Much has been said about dairy cattle show ethics over the years (Read more – The Code: The Unwritten Rules of Dairy Cattle Show Ethics), as well as the ethics of those breeding and marketing top genetic animals (Read more – Business Ethics and Marketing Dairy Cattle and Has Genomics Knocked Out Hot House Herds?) and also  dairy cattle photography ethics (Read more – Dairy Cattle Photography: Ethics and Copyright and Has Photo Enhancement Gone Too Far?).  People feel very strong on both sides of this argument.  Others simply wish to enjoy cattle shows without having to think about the ethics, politics, economics (Read more – RF Goldwyn Hailey: Cash Cow or Cash Hog) and social issues.

Show Ethics and Major Sports They Have a Very Similar Past

The one thing that caught my attention was how for the most part show ethics have mirrored those of the cycling world as well as most other major North American pro sports.  Baseball, Football, Basketball and Hockey (yes we are Canadian so we have to acknowledge Hockey) as well as cycling have all gone through major transformation in their perspective on performance enhancing drugs.
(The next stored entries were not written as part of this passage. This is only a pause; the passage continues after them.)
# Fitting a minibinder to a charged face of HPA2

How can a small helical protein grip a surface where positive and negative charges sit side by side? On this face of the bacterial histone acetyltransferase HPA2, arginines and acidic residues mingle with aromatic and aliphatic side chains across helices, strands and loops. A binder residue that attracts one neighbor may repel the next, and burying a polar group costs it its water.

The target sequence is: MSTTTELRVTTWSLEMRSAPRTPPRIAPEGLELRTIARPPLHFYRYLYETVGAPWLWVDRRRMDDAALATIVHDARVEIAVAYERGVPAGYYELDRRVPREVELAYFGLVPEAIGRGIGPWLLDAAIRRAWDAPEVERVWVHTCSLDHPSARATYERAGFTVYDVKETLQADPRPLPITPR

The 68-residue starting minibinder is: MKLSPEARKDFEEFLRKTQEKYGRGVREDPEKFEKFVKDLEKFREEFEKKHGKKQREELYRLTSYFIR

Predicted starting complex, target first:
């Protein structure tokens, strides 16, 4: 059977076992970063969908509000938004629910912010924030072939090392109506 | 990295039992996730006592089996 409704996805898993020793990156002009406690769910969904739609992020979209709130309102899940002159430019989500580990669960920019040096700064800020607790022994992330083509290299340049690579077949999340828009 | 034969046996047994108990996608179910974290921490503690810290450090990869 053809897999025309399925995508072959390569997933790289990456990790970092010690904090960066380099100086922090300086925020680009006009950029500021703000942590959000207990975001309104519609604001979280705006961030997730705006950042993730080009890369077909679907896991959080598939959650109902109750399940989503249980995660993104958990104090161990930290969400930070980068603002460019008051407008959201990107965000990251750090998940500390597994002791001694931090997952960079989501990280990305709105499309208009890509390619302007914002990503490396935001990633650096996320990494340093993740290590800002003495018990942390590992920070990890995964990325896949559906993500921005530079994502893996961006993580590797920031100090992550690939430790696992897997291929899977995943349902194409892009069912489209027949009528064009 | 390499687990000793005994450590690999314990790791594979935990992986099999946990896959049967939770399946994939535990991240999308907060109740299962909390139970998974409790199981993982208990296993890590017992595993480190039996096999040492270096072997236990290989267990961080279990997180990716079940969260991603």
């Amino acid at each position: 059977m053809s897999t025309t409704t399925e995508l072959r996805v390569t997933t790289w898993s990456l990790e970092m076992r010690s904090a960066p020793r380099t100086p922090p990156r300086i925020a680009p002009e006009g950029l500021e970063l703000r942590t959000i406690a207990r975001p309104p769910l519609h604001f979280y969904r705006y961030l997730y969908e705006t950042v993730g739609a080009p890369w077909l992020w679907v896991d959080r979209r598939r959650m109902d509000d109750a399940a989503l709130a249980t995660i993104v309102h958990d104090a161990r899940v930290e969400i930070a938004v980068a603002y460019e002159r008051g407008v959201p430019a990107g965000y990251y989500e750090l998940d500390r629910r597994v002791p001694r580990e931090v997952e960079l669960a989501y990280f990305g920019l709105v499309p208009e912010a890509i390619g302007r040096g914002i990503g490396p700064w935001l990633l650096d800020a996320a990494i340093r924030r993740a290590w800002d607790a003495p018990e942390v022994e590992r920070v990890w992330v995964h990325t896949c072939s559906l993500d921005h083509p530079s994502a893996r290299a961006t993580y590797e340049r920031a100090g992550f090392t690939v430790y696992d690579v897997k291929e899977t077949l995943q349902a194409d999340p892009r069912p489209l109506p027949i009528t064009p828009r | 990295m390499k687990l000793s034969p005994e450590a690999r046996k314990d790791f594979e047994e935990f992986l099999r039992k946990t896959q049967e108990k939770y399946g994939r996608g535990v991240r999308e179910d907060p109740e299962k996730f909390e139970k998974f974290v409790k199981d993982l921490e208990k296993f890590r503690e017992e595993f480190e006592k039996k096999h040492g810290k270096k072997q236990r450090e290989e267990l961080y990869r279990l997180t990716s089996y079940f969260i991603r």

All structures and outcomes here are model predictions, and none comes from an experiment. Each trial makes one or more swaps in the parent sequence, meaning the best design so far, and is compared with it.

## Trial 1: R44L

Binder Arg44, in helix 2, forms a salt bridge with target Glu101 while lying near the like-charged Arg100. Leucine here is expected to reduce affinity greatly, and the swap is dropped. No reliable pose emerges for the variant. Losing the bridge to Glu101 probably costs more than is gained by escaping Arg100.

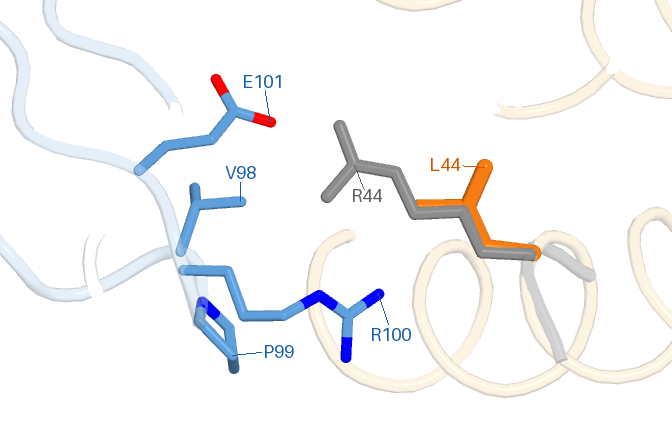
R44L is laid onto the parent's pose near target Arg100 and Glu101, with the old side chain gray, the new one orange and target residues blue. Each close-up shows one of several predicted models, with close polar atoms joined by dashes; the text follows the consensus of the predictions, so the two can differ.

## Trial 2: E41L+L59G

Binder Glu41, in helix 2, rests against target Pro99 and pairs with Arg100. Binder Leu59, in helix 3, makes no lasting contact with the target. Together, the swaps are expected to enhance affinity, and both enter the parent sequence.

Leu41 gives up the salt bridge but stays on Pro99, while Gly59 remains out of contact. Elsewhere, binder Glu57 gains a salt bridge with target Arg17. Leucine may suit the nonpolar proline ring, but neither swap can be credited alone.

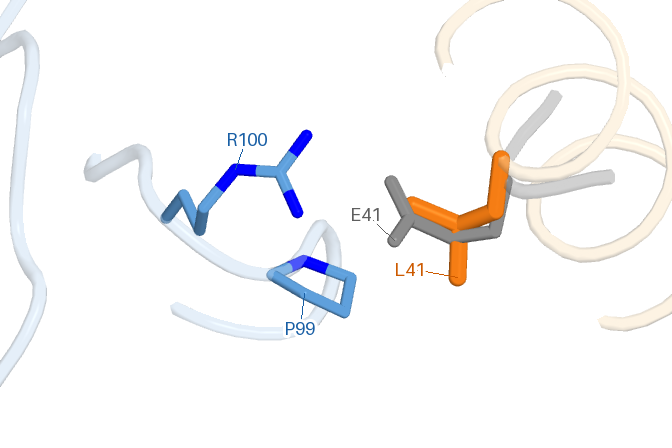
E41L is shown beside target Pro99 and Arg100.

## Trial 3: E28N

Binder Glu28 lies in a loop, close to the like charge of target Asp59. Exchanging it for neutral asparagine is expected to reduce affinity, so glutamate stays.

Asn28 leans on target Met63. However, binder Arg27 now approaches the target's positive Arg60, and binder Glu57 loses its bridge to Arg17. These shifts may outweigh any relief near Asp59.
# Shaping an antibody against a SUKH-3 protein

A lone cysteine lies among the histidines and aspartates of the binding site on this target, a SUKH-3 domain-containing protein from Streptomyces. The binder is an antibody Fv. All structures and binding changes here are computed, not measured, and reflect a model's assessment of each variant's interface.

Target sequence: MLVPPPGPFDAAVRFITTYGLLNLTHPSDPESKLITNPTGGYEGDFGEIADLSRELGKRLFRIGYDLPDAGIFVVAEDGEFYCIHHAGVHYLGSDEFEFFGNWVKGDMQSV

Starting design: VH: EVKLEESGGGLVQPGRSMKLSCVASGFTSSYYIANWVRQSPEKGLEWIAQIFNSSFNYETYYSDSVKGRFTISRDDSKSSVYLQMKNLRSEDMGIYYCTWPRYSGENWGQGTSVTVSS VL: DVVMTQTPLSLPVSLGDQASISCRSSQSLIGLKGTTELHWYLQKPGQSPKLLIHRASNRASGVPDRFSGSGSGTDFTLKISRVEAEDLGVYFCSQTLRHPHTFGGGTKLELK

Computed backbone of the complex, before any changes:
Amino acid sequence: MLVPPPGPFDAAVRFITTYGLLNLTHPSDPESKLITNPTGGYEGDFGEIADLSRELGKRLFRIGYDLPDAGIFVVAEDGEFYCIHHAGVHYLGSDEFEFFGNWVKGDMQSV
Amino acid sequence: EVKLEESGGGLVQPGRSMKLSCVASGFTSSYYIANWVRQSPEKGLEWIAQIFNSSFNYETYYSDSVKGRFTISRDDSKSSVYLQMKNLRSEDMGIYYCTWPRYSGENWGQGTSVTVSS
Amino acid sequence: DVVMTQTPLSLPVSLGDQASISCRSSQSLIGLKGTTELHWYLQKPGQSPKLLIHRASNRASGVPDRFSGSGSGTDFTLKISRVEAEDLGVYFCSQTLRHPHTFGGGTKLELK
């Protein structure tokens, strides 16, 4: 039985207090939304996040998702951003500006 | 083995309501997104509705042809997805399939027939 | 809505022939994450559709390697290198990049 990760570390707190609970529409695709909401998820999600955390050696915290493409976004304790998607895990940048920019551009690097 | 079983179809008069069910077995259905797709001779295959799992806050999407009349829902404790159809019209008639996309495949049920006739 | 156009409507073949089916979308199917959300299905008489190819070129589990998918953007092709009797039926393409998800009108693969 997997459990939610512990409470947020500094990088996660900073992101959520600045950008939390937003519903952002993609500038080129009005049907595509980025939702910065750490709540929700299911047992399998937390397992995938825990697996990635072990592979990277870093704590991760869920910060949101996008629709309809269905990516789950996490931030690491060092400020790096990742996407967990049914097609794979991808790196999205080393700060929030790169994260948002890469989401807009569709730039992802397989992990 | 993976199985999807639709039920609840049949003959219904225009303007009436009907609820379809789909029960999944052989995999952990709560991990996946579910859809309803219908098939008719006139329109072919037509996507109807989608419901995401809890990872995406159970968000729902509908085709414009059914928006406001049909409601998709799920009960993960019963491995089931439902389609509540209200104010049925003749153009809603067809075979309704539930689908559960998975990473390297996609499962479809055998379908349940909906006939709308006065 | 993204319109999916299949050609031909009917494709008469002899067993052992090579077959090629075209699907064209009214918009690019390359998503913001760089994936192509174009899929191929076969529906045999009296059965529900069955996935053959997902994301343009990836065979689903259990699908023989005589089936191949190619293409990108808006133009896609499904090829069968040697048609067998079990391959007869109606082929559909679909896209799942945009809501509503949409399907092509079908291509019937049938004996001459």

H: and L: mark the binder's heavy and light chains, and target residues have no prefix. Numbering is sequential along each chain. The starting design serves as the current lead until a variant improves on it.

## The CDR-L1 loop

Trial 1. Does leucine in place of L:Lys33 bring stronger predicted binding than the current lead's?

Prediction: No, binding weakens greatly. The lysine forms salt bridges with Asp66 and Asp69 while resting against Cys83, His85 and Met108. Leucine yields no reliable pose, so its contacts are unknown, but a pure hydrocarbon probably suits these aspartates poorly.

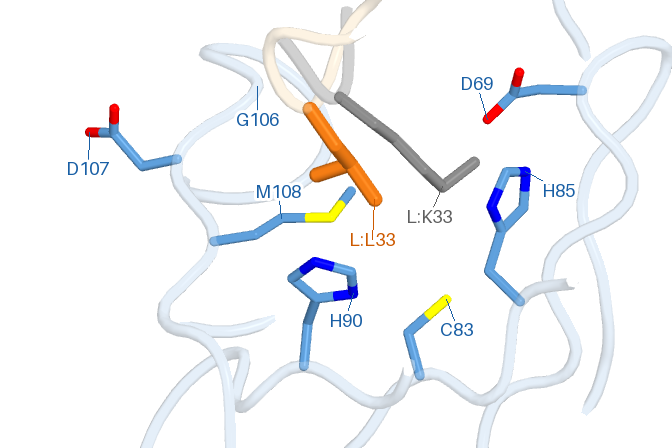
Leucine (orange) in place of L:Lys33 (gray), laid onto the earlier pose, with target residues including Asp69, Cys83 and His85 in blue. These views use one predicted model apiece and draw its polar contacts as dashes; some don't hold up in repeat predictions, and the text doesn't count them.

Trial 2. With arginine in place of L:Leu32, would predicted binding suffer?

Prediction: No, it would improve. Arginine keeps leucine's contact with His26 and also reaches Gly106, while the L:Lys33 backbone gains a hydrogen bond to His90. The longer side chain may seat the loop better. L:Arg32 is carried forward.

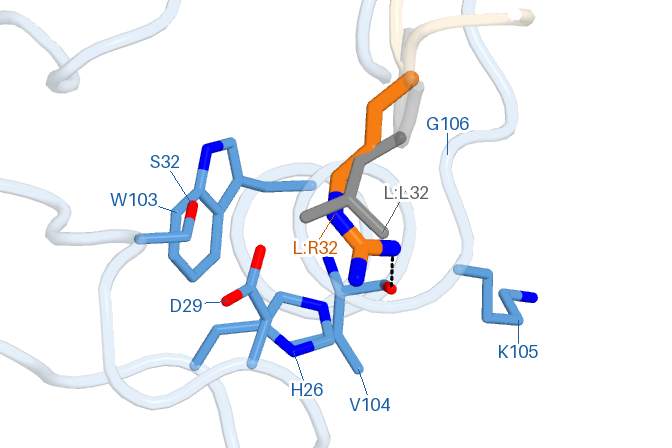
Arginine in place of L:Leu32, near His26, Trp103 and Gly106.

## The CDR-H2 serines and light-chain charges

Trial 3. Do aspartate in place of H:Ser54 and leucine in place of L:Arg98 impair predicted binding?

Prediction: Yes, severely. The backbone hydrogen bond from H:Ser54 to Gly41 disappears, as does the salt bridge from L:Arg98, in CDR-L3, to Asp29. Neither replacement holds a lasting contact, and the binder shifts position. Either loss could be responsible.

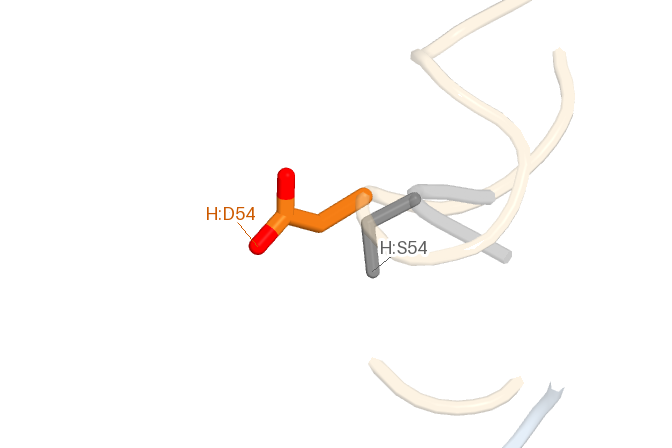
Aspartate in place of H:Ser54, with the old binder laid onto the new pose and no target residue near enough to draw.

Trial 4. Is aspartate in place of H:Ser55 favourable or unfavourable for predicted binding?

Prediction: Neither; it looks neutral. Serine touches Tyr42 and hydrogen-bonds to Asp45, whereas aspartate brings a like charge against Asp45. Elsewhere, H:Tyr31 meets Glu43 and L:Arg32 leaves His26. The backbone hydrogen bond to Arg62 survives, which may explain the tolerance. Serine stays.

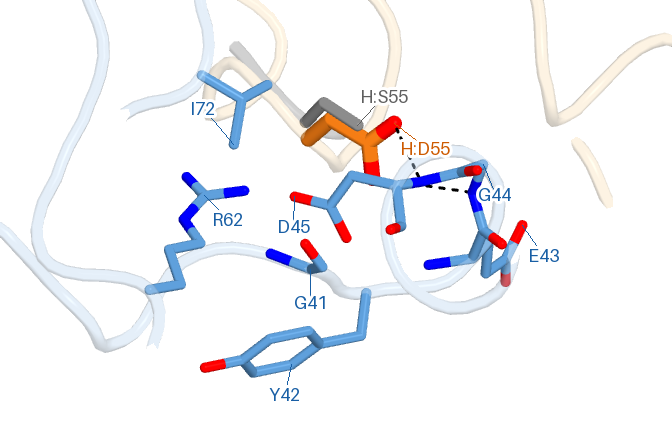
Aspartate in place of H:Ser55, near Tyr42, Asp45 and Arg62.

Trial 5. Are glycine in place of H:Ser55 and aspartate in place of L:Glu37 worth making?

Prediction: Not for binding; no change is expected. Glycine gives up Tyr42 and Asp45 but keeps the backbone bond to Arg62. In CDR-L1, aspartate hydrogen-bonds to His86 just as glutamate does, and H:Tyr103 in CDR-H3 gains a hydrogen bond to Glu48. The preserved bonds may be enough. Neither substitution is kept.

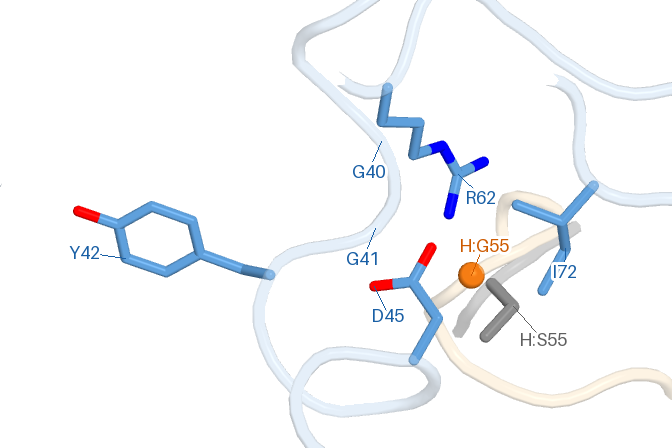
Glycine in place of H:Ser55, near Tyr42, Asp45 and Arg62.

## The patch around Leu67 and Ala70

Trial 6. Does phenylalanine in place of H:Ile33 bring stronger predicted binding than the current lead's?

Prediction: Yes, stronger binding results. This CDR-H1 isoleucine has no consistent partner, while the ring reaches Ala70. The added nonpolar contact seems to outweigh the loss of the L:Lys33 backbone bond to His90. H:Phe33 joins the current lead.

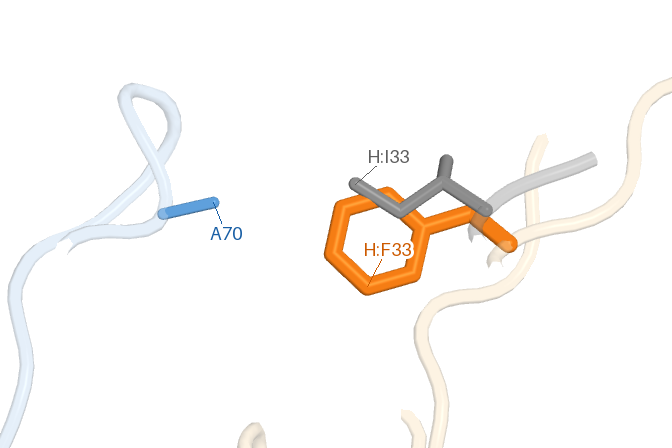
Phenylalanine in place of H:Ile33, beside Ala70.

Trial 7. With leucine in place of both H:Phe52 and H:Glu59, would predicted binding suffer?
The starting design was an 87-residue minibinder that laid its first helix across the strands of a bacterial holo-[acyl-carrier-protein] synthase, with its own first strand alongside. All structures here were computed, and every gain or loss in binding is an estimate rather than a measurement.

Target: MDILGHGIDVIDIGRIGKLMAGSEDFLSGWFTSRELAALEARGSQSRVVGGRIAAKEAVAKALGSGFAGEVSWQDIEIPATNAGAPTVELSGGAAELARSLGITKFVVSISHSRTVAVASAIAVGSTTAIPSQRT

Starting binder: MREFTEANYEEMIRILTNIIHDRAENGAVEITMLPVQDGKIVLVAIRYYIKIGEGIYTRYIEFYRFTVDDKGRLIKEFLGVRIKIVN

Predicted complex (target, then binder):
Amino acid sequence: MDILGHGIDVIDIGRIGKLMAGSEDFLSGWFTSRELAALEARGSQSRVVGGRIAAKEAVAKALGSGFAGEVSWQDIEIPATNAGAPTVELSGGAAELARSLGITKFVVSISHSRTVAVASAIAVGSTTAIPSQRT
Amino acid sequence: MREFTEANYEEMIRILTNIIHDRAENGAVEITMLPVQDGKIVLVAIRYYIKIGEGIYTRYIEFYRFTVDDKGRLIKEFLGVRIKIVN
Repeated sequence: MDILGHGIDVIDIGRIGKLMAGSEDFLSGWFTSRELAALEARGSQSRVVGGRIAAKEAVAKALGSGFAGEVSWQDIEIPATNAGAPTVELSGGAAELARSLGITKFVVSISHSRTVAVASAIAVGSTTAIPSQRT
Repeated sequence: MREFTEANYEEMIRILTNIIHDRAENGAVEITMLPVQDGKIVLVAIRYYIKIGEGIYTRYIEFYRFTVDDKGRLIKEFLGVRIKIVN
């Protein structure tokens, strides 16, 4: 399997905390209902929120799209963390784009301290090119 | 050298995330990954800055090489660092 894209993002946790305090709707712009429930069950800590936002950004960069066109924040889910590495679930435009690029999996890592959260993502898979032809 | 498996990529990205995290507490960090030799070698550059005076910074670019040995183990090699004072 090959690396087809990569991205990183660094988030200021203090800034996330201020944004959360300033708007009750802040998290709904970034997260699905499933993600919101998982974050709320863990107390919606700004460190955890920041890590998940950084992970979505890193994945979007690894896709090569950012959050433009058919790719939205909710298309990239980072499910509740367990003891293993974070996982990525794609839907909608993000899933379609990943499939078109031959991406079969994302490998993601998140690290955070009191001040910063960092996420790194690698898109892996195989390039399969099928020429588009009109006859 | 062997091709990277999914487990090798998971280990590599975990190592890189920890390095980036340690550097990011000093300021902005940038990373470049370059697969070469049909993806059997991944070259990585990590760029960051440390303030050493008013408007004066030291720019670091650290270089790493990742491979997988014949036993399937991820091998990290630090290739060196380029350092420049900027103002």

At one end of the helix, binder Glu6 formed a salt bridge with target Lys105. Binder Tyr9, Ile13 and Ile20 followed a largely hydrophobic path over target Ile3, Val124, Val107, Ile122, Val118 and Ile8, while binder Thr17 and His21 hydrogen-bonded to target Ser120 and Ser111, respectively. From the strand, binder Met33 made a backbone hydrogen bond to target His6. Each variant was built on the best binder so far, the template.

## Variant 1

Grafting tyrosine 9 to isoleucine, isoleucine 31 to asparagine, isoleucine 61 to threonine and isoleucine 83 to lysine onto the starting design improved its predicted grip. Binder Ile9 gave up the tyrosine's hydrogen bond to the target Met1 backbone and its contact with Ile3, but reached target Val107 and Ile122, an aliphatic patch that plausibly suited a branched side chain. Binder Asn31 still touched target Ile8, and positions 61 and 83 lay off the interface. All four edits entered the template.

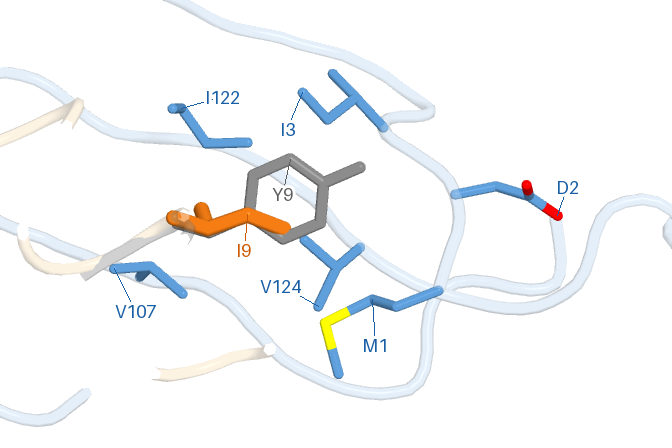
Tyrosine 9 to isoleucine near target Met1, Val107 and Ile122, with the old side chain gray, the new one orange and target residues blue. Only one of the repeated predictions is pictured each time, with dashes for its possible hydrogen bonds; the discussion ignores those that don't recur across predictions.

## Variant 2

At one time, using illegal drugs or doing unethical practices was seen as a necessary evil in order to compete at the top level.  As Armstrong says the need to take banned substances was like saying “we have to have air in our tires and we have to have water in our bottles.”  Well, in the show scene, at one time, it was pretty much the same.  For the most part in order to compete at the highest level (there are exceptions) you needed to push the limits in order to win the prize.

Villains or Lambs to the Slaughter?

Lance Armstrong is to cycling what Jose Canseco is to Baseball (Read more – The Big Bad Wolf of the Dairy Industry).  Both have been tagged as the poster child for their drug era.  Both sports want to put this dark time behind them.  The debate boils down to whether these two  are really the rare villain or are they  the greatest of their time who performed on the stage demanded  by the spectators  of that time?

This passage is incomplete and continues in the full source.